Exactly the lines from the one containing "## Variant 8" through the end of the data below are to be reproduced, and nothing besides them.
(EXCERPTED DATA begins)
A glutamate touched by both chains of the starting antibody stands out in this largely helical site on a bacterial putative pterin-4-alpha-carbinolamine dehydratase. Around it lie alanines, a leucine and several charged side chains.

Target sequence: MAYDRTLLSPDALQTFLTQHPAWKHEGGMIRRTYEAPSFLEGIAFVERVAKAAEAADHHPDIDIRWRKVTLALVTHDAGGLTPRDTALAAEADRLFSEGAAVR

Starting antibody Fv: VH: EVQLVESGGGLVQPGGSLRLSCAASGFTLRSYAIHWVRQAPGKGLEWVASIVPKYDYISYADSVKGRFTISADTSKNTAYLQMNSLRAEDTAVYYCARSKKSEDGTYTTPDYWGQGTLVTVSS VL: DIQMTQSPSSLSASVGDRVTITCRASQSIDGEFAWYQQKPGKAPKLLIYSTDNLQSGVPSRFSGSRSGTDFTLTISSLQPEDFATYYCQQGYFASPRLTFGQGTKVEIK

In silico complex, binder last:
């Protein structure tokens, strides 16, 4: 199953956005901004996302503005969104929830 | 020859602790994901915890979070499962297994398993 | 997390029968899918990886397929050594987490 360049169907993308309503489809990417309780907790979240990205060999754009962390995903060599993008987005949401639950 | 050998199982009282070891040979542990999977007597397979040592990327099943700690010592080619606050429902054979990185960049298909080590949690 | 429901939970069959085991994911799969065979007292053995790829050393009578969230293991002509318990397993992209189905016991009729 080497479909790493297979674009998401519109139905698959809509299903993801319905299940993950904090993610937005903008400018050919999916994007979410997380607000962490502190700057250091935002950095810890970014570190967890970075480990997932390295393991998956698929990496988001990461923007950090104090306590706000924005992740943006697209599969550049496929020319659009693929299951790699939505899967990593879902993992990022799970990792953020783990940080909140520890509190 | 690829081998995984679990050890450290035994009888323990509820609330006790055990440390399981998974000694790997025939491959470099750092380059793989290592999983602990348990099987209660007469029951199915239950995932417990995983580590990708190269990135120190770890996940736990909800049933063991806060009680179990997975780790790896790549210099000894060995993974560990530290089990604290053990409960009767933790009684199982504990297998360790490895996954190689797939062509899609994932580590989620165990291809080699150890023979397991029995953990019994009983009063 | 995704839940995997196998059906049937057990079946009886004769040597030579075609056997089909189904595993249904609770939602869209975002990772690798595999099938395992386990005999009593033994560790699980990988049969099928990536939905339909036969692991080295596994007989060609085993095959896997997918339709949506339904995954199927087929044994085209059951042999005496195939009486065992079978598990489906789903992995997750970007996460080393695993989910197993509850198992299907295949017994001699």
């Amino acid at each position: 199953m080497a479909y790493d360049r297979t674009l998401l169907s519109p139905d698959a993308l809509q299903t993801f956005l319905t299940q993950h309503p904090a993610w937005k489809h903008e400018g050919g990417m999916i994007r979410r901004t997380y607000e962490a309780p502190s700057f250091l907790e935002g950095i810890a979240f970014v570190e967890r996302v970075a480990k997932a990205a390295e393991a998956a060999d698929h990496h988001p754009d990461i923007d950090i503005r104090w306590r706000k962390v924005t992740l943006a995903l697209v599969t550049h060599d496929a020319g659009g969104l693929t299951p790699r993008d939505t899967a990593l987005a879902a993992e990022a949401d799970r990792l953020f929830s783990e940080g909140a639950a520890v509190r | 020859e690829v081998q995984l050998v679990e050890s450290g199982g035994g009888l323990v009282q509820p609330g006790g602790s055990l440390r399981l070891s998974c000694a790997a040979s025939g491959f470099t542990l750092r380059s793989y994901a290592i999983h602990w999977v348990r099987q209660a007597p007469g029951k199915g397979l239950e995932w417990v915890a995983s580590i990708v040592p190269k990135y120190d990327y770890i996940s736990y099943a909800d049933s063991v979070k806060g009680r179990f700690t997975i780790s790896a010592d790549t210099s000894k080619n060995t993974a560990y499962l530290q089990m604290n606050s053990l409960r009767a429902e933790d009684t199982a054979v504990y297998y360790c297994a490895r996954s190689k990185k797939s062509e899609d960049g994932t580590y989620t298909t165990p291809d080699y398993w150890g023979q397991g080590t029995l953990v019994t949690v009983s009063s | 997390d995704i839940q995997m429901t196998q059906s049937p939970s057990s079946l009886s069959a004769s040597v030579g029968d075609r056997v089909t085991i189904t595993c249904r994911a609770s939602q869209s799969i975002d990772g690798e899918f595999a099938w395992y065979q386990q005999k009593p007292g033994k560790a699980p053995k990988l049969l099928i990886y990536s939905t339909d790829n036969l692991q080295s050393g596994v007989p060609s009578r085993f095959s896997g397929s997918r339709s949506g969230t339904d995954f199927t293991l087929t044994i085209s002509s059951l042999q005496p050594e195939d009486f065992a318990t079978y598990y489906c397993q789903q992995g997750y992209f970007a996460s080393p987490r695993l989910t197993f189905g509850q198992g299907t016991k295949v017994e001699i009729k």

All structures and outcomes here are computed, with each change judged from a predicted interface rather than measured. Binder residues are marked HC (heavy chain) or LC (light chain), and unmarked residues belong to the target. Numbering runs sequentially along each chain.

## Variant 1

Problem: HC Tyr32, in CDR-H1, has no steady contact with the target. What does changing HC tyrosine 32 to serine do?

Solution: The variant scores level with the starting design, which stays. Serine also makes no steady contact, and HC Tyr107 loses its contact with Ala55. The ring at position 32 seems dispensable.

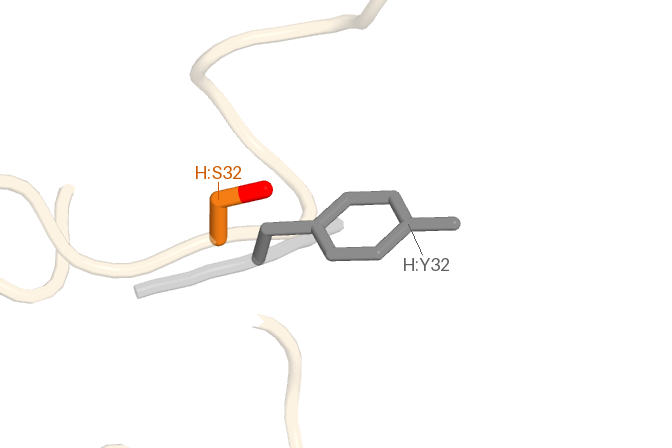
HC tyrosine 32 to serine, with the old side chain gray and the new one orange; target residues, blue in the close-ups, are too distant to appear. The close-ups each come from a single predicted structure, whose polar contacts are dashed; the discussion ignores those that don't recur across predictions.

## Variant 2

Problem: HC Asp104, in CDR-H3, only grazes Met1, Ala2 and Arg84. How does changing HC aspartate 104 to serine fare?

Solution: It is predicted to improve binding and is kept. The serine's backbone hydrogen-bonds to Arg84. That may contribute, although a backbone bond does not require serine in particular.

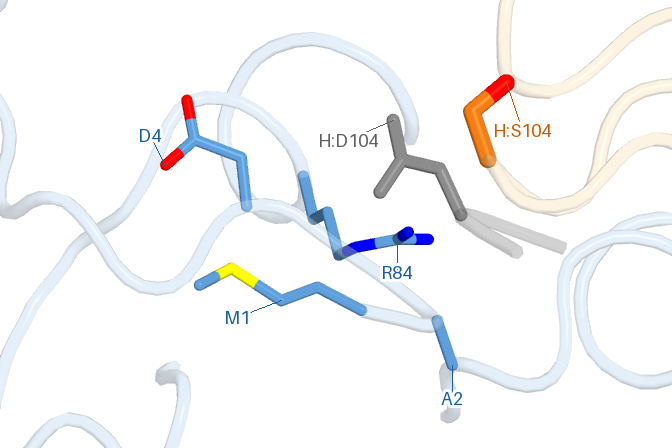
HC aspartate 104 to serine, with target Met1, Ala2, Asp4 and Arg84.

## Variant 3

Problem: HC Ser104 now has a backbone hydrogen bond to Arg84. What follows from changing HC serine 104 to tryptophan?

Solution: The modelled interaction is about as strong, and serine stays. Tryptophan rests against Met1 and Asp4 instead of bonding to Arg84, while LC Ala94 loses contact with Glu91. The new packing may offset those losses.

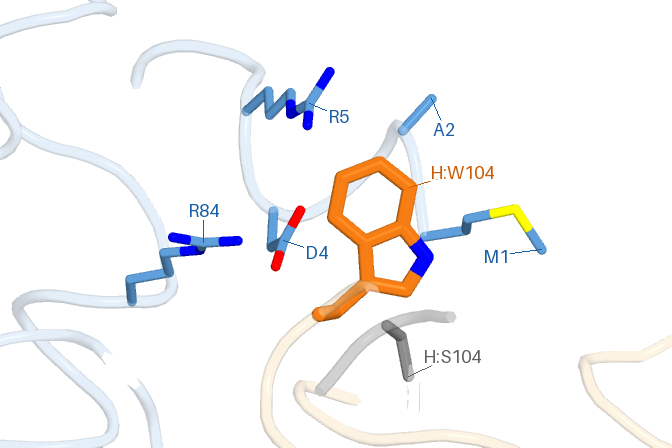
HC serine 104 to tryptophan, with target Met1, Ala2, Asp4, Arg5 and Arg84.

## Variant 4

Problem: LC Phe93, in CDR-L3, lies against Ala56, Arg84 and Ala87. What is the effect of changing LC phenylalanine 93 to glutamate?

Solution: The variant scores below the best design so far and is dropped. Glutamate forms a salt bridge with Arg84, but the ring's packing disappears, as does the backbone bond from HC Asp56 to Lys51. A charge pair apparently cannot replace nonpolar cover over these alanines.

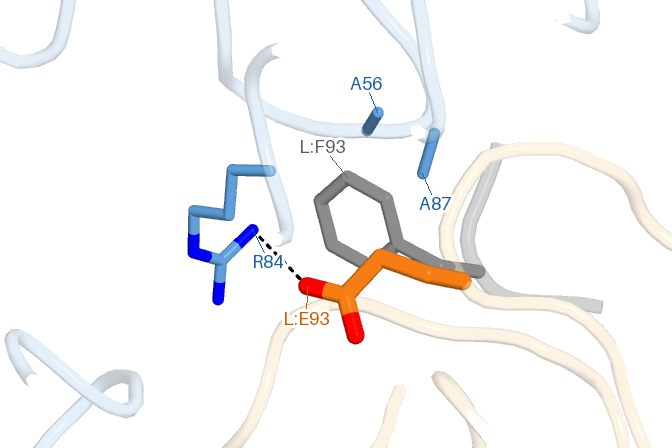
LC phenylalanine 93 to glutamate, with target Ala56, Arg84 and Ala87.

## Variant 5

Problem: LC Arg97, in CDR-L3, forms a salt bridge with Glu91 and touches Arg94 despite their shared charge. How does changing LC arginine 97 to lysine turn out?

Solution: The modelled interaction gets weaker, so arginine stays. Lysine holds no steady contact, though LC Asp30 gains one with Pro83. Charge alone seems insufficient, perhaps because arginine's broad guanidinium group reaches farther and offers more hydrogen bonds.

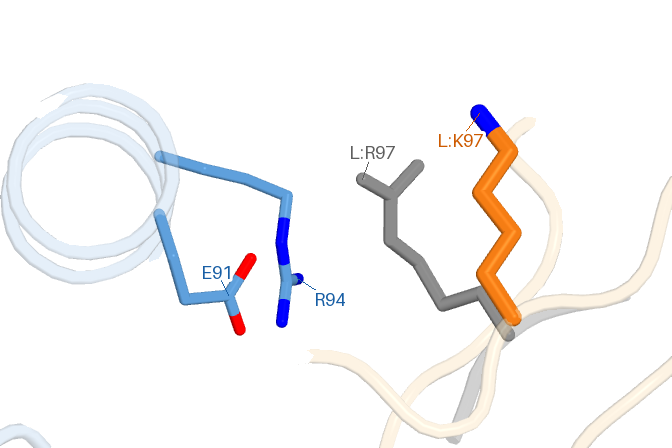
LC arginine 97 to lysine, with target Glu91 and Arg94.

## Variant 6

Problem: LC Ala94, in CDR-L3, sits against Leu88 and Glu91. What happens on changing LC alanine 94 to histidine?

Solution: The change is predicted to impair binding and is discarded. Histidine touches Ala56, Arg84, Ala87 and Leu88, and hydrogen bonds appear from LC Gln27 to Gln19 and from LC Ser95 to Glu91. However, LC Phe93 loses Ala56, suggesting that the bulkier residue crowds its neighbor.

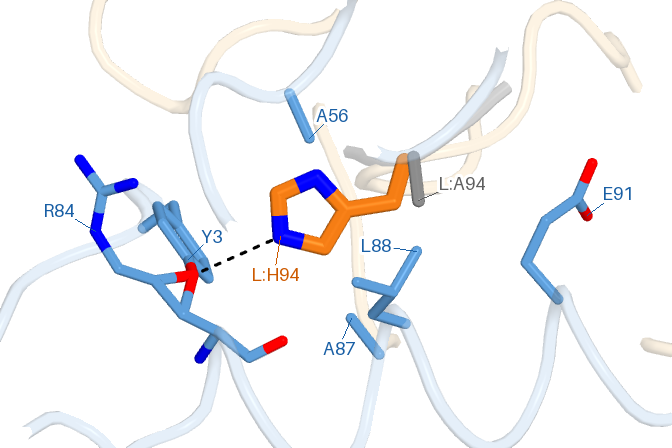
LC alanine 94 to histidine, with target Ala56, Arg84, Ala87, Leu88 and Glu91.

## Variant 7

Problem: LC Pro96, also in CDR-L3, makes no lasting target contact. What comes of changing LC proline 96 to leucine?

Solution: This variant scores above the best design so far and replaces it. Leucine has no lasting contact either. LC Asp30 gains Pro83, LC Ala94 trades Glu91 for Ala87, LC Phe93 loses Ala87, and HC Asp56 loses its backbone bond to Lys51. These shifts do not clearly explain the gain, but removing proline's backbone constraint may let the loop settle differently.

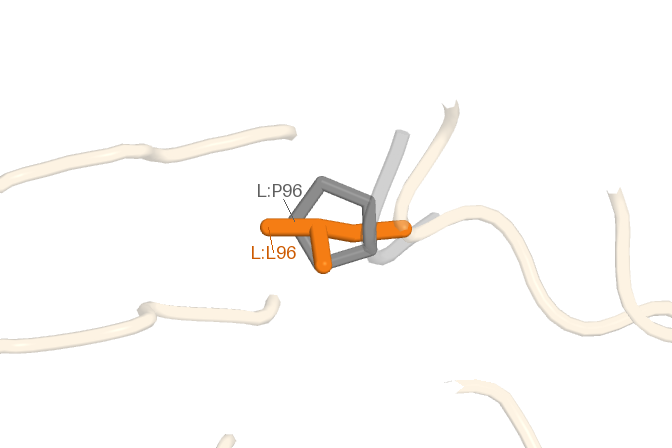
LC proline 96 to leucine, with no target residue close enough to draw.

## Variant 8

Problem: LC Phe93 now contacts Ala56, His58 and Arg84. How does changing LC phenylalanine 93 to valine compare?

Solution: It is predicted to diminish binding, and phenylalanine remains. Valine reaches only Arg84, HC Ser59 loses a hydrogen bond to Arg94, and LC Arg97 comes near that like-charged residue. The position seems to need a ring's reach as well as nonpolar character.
(EXCERPTED DATA ends)
RESULT:
## Variant 8

Problem: LC Phe93 now contacts Ala56, His58 and Arg84. How does changing LC phenylalanine 93 to valine compare?

Solution: It is predicted to diminish binding, and phenylalanine remains. Valine reaches only Arg84, HC Ser59 loses a hydrogen bond to Arg94, and LC Arg97 comes near that like-charged residue. The position seems to need a ring's reach as well as nonpolar character.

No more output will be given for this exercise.